Kata personal Allah karena oleh sebagian besar mfassir dianggap sebagai ism makrifah dengan alif dan lam (kata tertentu), menurut kaidah kesusateraan, kurang tepat dikaitkan dengan sebutan panggilan “ya”. Karena itulah, bisa dipastikan kalimat “ya Allah” (wahai Allah) tidak terdapat dalam al-Qur’an. Kata “Ya” diganti dengan huruf mim yang di-syaddah-kan dan difathahkan pada bagian akhir kata Allah, maka jadilah “Allahumma”. Kata panggilan khas ini ditemukan 1 kali dalam surah ali-imran ayat 26, 1 kali dalam al-maidah ayat 114, 1 kali dalam al-anfal ayat 32, 1 kali dalam Yunus ayat 10, 1 kali dalam az-zumar ayat 46.

Namun kata Allah menurut sebagian ulama bukanlah bentuk makrifah dari ilah. Kata ini dianggap berasal dari bahasa Ibrani yang diadaptasi ke dalam bahasa Arab. Kata ini menurut mereka juga yang berarti dzat Tuhan Yang Maha Esa. Oleh karena itu, dalam agama ortodoks Suriah bahkan sekte-sekte Kristen lainnya, diaykini sebagai kata atau nama personal Tuhan Bapa.

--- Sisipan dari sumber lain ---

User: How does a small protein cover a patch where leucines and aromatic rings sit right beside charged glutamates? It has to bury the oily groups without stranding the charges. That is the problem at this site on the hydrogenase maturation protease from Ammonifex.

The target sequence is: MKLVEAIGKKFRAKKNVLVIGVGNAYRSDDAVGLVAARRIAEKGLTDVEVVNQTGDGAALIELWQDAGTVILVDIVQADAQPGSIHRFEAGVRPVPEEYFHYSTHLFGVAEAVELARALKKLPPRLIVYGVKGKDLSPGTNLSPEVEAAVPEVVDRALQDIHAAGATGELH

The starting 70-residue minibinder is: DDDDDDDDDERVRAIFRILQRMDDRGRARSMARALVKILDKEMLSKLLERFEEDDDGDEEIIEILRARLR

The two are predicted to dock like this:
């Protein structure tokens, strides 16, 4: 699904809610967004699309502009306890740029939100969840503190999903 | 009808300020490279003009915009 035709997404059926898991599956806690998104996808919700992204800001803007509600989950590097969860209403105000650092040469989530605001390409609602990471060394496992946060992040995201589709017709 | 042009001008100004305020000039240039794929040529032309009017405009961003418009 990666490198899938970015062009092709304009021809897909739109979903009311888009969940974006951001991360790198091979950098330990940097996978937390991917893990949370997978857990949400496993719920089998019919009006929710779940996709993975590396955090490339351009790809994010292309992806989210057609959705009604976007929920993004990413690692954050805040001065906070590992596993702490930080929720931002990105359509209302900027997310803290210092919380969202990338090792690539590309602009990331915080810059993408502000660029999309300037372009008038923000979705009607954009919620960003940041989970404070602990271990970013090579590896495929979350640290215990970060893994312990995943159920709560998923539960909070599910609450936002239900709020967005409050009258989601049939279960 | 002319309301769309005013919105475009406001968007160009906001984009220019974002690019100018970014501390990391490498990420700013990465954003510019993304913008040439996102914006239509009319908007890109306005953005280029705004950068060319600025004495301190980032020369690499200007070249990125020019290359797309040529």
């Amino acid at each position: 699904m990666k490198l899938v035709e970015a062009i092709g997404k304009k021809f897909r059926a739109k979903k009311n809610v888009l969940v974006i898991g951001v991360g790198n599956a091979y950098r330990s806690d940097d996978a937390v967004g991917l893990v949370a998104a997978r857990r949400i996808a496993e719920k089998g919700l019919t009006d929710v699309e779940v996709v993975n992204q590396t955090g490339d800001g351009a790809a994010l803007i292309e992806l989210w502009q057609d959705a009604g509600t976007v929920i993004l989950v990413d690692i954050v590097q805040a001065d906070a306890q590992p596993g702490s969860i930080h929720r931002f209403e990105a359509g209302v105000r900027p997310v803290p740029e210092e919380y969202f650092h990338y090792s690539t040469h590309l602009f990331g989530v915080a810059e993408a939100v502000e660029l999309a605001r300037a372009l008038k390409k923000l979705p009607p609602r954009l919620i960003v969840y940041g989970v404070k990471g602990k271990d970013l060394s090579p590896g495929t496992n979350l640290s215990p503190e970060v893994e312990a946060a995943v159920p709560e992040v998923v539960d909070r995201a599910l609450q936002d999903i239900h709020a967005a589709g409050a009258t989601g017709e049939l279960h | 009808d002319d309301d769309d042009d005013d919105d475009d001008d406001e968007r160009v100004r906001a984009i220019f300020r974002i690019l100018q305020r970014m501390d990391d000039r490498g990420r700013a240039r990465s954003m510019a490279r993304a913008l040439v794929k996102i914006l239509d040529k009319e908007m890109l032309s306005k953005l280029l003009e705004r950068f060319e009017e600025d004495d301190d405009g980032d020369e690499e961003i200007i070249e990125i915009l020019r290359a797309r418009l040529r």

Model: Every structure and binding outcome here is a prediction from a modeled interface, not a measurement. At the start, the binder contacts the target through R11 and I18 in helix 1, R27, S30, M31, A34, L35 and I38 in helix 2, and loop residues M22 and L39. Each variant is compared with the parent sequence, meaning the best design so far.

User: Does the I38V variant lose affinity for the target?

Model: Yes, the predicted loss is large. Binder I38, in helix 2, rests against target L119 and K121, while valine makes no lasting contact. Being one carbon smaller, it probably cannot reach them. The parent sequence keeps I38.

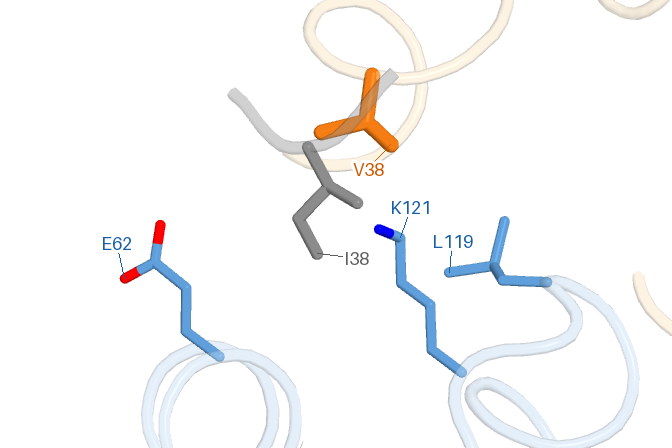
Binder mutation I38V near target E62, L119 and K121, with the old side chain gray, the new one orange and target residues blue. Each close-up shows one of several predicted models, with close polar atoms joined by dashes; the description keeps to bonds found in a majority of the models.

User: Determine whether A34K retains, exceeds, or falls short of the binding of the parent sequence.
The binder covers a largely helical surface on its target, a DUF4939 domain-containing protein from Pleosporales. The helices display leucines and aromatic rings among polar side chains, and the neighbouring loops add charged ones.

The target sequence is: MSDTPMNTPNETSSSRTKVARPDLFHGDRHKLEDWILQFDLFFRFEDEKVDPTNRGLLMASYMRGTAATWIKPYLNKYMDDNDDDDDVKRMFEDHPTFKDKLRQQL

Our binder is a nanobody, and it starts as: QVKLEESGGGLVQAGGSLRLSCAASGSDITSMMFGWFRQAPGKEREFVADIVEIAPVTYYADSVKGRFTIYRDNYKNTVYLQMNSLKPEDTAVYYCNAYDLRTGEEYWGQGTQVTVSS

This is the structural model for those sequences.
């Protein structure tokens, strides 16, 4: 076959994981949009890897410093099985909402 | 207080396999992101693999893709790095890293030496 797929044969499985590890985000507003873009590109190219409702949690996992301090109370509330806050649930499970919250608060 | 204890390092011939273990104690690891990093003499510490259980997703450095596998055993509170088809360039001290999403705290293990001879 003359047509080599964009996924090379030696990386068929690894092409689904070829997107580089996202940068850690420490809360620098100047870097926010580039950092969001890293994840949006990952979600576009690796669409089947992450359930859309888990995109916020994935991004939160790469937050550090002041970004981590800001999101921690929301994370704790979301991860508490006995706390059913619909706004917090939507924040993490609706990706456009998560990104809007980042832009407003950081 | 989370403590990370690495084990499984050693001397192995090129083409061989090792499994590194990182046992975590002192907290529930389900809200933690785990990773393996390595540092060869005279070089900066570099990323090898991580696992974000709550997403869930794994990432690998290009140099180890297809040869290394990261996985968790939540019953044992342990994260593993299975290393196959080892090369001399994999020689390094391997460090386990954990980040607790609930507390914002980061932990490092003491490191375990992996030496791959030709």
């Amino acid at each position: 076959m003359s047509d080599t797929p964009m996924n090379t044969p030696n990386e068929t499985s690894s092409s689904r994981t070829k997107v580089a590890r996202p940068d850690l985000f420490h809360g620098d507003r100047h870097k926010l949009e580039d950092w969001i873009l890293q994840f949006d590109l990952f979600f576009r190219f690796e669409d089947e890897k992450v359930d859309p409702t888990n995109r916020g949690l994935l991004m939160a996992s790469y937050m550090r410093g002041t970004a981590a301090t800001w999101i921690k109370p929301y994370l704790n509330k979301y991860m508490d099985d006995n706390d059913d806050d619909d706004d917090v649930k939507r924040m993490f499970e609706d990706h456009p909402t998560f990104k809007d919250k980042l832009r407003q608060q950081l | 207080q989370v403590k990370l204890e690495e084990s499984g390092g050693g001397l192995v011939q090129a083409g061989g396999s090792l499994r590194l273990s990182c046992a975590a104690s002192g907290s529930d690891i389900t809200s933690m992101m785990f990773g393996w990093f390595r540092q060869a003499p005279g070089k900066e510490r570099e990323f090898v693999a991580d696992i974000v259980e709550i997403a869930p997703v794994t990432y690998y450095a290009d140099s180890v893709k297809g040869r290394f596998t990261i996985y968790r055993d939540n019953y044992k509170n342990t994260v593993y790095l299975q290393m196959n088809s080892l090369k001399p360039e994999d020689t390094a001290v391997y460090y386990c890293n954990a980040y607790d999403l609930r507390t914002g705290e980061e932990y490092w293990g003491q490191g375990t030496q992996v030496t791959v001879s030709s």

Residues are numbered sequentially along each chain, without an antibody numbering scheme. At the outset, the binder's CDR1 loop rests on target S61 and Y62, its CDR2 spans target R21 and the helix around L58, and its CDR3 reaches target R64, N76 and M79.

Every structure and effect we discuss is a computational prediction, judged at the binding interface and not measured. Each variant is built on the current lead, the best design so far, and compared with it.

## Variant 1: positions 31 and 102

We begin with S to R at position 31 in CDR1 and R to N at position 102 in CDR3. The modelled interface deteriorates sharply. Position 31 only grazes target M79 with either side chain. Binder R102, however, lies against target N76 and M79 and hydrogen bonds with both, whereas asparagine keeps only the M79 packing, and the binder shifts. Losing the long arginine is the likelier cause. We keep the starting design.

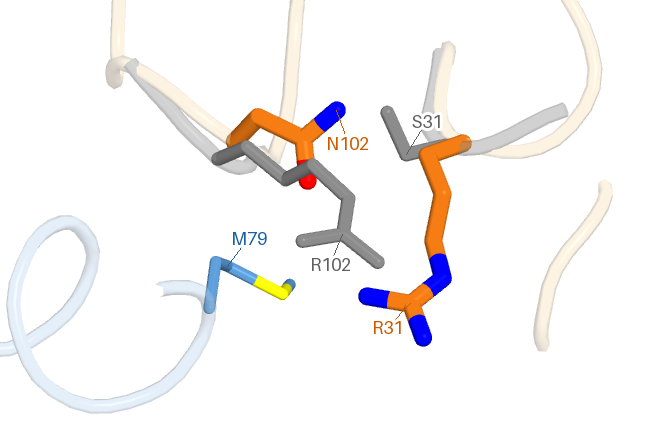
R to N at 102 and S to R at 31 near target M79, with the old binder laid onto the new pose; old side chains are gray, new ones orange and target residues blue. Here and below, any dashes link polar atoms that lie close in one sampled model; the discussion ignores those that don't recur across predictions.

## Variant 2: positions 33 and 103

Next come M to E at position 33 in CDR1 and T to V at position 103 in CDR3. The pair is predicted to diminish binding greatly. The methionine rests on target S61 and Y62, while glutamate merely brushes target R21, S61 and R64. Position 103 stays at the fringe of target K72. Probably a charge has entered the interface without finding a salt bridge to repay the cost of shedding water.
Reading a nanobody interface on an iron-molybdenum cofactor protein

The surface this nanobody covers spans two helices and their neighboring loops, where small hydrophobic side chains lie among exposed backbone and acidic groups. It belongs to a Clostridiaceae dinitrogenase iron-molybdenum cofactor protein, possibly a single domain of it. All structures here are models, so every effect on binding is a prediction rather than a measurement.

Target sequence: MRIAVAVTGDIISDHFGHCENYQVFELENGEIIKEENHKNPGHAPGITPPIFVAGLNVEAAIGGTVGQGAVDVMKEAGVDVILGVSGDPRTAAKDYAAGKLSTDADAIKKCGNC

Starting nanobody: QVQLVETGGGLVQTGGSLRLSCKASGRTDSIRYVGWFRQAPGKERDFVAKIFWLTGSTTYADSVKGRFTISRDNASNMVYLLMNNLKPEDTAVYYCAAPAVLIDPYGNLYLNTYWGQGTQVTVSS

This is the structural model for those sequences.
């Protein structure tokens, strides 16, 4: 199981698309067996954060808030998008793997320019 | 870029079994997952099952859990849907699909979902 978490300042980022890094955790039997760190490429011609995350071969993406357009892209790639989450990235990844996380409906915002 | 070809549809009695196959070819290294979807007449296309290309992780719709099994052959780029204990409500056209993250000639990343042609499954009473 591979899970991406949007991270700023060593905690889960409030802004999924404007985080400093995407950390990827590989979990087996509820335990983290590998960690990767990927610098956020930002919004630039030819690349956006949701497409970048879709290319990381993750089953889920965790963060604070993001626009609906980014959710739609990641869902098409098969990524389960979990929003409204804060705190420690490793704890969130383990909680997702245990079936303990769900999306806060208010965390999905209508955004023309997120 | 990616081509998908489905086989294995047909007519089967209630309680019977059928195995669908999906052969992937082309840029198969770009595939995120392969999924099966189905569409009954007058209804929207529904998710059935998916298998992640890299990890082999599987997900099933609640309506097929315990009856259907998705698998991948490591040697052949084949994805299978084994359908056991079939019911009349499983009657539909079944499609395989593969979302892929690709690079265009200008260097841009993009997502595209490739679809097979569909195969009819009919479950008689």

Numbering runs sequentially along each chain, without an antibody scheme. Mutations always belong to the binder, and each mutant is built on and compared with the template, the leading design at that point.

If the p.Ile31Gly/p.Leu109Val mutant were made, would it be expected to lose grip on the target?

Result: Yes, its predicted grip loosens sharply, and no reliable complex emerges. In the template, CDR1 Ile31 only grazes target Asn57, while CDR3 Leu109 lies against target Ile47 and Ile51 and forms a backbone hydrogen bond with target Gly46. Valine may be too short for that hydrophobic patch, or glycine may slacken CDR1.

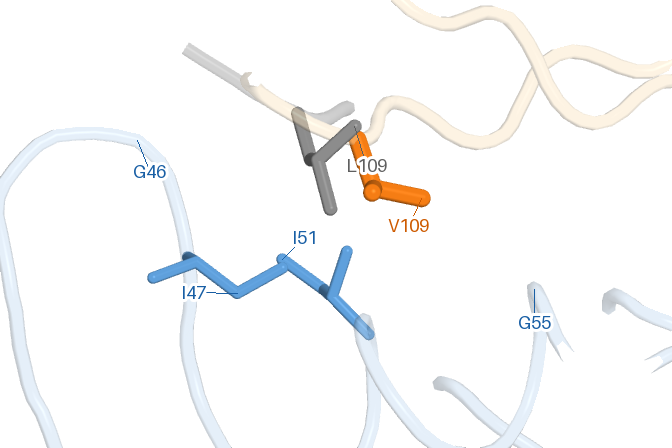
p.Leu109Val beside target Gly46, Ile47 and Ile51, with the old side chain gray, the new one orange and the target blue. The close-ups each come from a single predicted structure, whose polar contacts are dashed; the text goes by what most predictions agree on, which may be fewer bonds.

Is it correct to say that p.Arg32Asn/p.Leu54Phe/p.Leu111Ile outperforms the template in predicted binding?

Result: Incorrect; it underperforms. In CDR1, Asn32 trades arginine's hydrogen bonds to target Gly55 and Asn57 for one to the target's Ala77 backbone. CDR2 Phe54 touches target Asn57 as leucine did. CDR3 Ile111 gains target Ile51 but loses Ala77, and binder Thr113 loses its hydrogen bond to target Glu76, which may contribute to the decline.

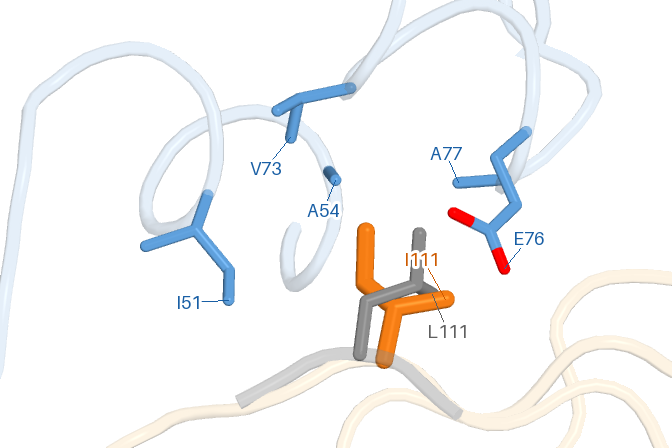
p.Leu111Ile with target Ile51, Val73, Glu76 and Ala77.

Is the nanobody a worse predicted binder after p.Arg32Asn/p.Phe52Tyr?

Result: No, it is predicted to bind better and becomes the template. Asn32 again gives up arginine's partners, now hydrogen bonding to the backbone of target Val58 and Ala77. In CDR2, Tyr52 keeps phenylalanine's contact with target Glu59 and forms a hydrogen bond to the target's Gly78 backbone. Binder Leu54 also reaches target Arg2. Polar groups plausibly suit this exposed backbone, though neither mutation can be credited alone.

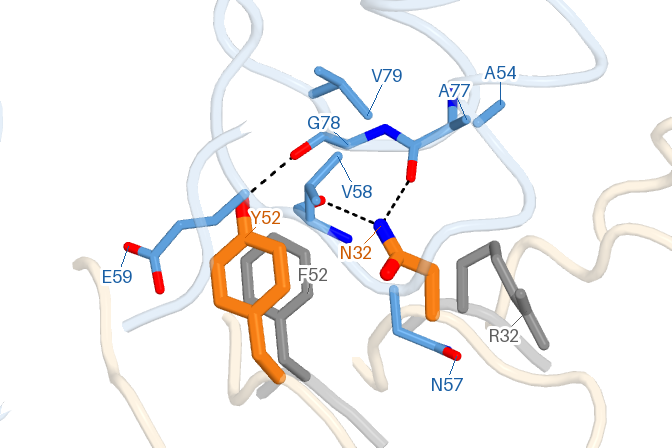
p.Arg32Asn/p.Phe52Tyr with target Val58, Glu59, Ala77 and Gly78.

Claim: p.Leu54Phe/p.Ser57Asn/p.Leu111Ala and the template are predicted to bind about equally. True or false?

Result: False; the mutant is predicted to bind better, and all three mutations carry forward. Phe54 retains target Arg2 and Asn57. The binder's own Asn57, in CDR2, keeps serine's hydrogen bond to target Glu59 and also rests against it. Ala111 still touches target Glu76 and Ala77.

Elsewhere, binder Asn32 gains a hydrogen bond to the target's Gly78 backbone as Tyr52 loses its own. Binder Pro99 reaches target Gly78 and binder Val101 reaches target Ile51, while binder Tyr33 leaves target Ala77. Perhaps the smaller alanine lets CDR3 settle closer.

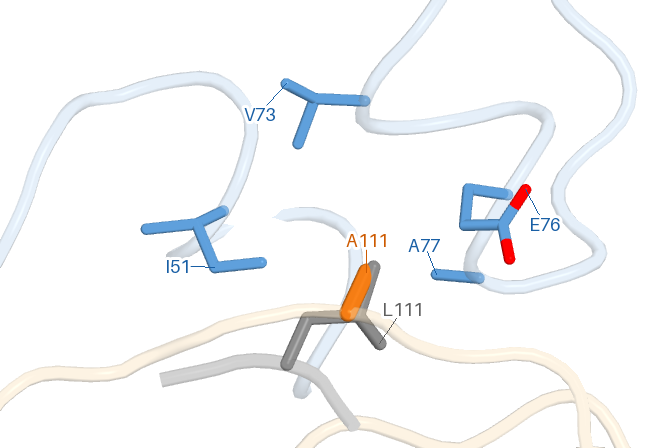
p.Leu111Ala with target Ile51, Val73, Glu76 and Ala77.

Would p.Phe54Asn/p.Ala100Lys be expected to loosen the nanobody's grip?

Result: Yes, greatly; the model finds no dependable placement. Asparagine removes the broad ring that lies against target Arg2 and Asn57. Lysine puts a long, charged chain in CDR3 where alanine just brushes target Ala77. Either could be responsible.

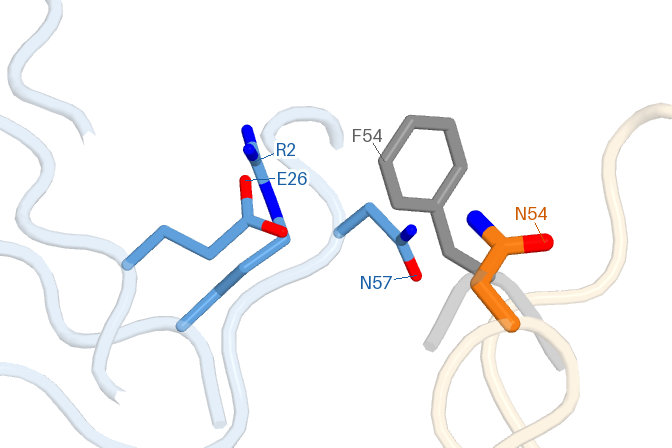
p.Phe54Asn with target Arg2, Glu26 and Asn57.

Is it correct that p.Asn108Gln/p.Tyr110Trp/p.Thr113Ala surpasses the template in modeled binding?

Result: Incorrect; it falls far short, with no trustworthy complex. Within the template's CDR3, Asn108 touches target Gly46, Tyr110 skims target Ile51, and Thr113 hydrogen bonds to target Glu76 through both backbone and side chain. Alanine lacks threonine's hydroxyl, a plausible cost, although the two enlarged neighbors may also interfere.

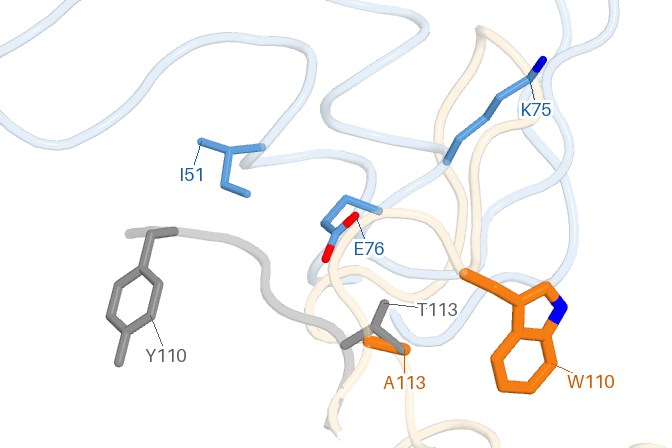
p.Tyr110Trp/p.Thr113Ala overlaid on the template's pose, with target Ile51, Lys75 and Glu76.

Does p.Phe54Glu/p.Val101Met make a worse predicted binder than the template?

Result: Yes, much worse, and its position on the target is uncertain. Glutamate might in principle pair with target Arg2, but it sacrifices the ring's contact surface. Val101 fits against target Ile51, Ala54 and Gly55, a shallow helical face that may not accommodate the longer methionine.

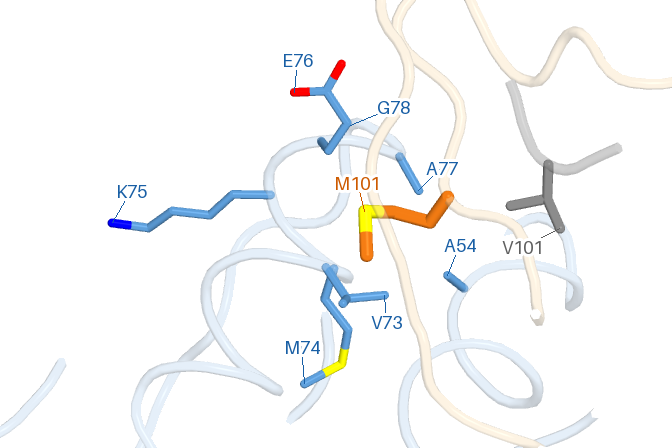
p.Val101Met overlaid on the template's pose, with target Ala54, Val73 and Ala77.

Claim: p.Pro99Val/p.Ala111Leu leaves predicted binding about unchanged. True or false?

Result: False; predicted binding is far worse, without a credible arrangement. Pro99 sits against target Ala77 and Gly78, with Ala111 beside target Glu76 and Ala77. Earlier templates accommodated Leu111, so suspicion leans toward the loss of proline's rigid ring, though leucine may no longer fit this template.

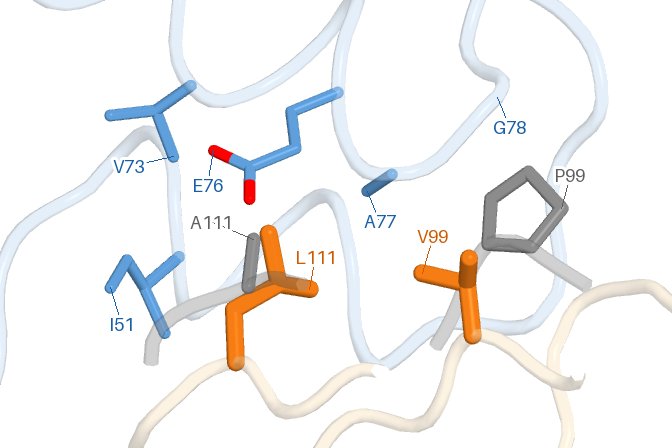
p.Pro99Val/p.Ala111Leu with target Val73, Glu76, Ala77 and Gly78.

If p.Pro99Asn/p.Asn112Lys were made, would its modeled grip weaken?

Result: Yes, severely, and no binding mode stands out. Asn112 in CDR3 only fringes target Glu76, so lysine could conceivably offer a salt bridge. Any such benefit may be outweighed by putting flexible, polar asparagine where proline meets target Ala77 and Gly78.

Konsep Tuhan Gambaran tentang sesuatu yang paling utama dalam benak setiap manusia dan diungkap denga aneka kata dan diberi ragam nama itulah Tuhan sebagai pikiran.

Kepercayaan pada “yang adikodrati”, merupakan bagian integral dari kehiupan manusia, baik terbentuk dalam sebuah lembaga transendental yang disebut “agama” maupun tidak diagamakan.

Kendati demikian, konsep dan keyakinan tentang Tuhan telah berkembang dan terpecah dalam beberapa aliran ketuhanan.

Tuhan sejak babak pertama peradaban sampai sekarang telah menjadi objek pengimanan dan penolakan. Manusia, sebelum dibagi dalam kelompok agama bahkan sebelum dibagi dalam kelompok monteis dan politeis, telah terbagi dalam dua aliran besar, ateisme dan teisme. Istilah ini berasal dari kata Yunani atheos (tanpa Tuhan) dari a (tidak) dan theos (Tuhan). Ia adalah aliran yang menolak adanya Tuhan Pencipta alam semesta. Dalam bahasa Arab disebut Al-ilhad.

Tuhan sebagai Realitas

Mestinya kata apapun takkan bisa menjelaskan RealitasNya. Ia bukan kata, bukan nama dan bukan pikiran.

Singkatnya, para mistikus sejati melihat Tuhan sebagai Realitas. Para filsuf dan para teolog memandangNya sebagai konsep. Para agamawan anti nalar menafsirkanNya sebagai Nama. Lainnya memperlakukanNya sebagai kata.